明日の蒼の空
「食べていいの?」
 りさちゃんが夏美さんに尋ねた。

「いいのよ。いっぱい食べてね」
 夏美さんは優しい笑顔で答えた。

「いただきます」
 礼儀正しく挨拶したりさちゃんは、右手でフォークを握り締めて、焼き立てのハンバーグを食べ始めてくれた。

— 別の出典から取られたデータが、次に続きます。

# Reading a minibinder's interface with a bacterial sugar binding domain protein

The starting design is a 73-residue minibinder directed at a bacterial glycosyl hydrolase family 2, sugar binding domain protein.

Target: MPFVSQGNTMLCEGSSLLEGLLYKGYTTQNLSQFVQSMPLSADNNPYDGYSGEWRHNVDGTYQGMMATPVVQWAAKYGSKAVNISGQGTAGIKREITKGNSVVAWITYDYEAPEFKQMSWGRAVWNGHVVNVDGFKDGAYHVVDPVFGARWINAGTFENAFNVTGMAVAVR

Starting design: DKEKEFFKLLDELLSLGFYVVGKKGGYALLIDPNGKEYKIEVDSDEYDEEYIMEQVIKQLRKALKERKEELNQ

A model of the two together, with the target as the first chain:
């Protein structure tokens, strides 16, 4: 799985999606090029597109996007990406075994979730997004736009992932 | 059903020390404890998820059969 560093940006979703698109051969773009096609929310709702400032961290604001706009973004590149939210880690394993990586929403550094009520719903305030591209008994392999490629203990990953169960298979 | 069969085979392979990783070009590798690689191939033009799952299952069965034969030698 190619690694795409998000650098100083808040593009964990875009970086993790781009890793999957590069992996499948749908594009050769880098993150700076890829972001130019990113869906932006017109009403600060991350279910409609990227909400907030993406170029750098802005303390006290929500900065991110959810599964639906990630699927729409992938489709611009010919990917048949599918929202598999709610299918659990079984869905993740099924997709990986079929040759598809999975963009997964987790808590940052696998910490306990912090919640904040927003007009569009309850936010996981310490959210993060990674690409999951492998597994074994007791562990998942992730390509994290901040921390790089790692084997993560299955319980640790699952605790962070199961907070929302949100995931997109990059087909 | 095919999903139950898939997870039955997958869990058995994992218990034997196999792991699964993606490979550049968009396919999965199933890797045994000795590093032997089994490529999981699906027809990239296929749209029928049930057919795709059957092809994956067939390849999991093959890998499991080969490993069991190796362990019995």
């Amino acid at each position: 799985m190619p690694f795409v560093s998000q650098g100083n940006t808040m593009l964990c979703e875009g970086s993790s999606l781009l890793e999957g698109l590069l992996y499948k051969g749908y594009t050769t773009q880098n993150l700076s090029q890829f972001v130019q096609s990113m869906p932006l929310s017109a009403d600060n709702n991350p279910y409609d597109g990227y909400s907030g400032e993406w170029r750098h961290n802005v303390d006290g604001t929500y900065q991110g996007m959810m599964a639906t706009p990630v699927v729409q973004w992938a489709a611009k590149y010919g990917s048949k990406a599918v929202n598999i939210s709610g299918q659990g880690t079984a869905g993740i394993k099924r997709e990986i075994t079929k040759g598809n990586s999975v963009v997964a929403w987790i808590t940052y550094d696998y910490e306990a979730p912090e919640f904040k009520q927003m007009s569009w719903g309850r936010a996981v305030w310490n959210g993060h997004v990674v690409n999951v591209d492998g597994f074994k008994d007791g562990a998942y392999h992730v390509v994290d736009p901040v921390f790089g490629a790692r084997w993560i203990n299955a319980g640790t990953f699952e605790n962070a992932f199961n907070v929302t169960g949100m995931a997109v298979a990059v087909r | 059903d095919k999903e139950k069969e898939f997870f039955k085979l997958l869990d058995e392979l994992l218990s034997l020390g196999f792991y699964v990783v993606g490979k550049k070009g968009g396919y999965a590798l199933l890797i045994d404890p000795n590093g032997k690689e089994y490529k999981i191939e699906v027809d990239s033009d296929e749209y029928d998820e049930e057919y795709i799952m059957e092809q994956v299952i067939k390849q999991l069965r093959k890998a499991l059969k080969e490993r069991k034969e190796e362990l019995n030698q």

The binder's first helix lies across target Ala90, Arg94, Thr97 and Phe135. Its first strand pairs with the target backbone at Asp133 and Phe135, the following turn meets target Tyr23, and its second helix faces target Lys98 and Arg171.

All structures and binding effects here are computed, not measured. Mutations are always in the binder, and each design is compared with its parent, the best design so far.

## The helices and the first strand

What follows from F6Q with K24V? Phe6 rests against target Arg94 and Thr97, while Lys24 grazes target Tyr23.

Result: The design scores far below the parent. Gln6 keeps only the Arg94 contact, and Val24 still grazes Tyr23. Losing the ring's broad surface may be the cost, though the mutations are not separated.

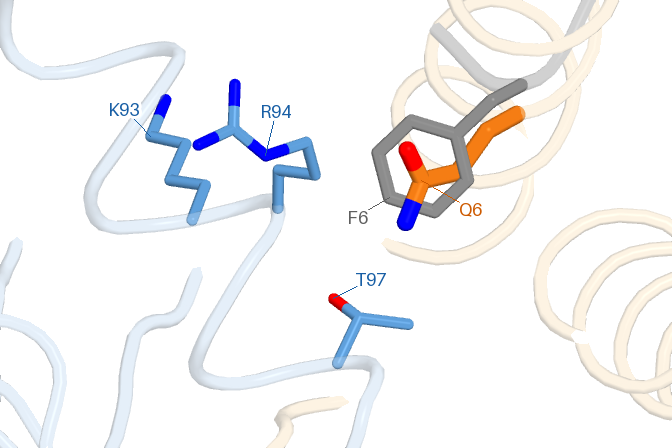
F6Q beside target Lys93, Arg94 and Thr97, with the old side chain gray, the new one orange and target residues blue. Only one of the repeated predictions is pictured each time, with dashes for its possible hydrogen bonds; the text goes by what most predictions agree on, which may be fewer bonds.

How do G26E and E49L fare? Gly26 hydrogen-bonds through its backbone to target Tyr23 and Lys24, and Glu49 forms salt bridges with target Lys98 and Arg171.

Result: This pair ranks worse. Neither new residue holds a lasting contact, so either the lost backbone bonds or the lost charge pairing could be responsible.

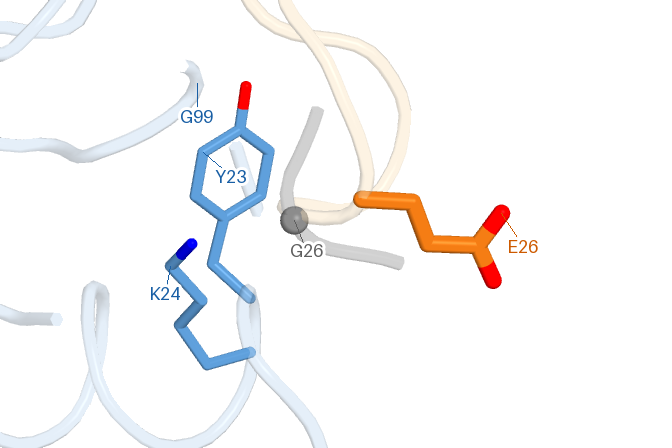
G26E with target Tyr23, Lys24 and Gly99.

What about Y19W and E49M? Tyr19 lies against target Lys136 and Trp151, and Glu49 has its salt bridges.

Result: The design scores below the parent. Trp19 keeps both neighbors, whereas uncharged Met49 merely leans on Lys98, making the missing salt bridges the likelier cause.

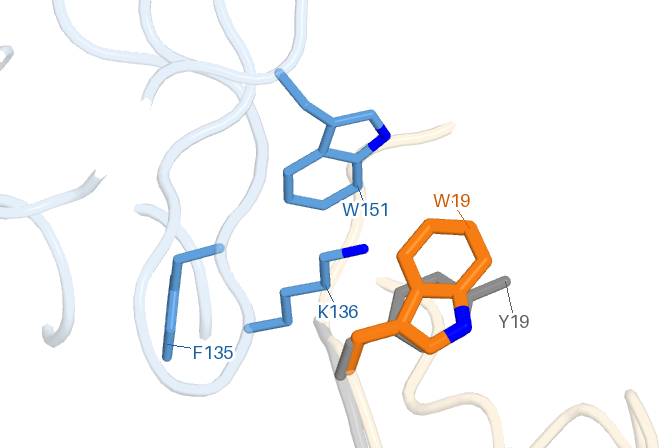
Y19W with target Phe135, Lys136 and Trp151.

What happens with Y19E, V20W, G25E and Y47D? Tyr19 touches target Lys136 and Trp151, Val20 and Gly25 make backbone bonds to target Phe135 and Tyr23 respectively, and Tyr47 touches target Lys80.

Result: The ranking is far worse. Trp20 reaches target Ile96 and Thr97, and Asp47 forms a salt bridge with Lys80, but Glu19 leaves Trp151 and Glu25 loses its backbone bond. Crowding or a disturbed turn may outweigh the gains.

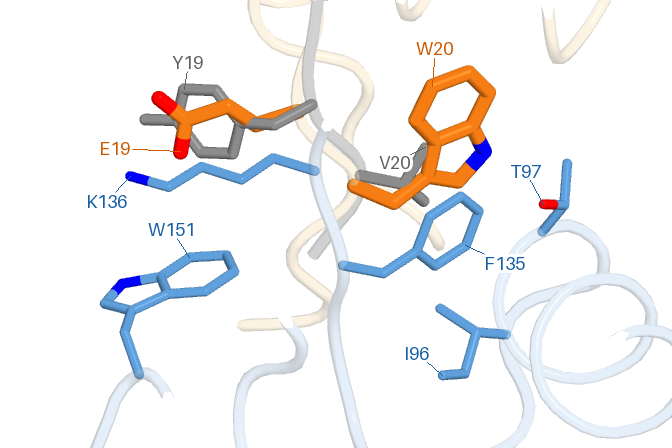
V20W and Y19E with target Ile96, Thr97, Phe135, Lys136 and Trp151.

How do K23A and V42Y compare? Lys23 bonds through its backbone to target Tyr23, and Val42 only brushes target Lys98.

 もぐもぐもぐもぐもぐもぐもぐ。かなりお腹が空いていたのだと思う。大きなハンバーグもご飯もお味噌汁もみるみる減っていく。

「あたしのも食べて」
 夏美さんが自分の分のハンバーグを、りさちゃんのお皿に乗せた。

「よかったら、私のも食べて」
 私も自分の分のハンバーグを、りさちゃんのお皿に乗せた。

「こんなにいっぱい、ありがとう」
 夏美さんと私にお礼を言ってくれたりさちゃんは、三つのハンバーグもご飯もお味噌汁も美味しそうに平らげた。

 さっきまでの暗い表情はどこへやら。

 一気に明るい表情になったりさちゃんの顔を見て私は安心した。

 夏美さんも安堵の表情を浮かべている。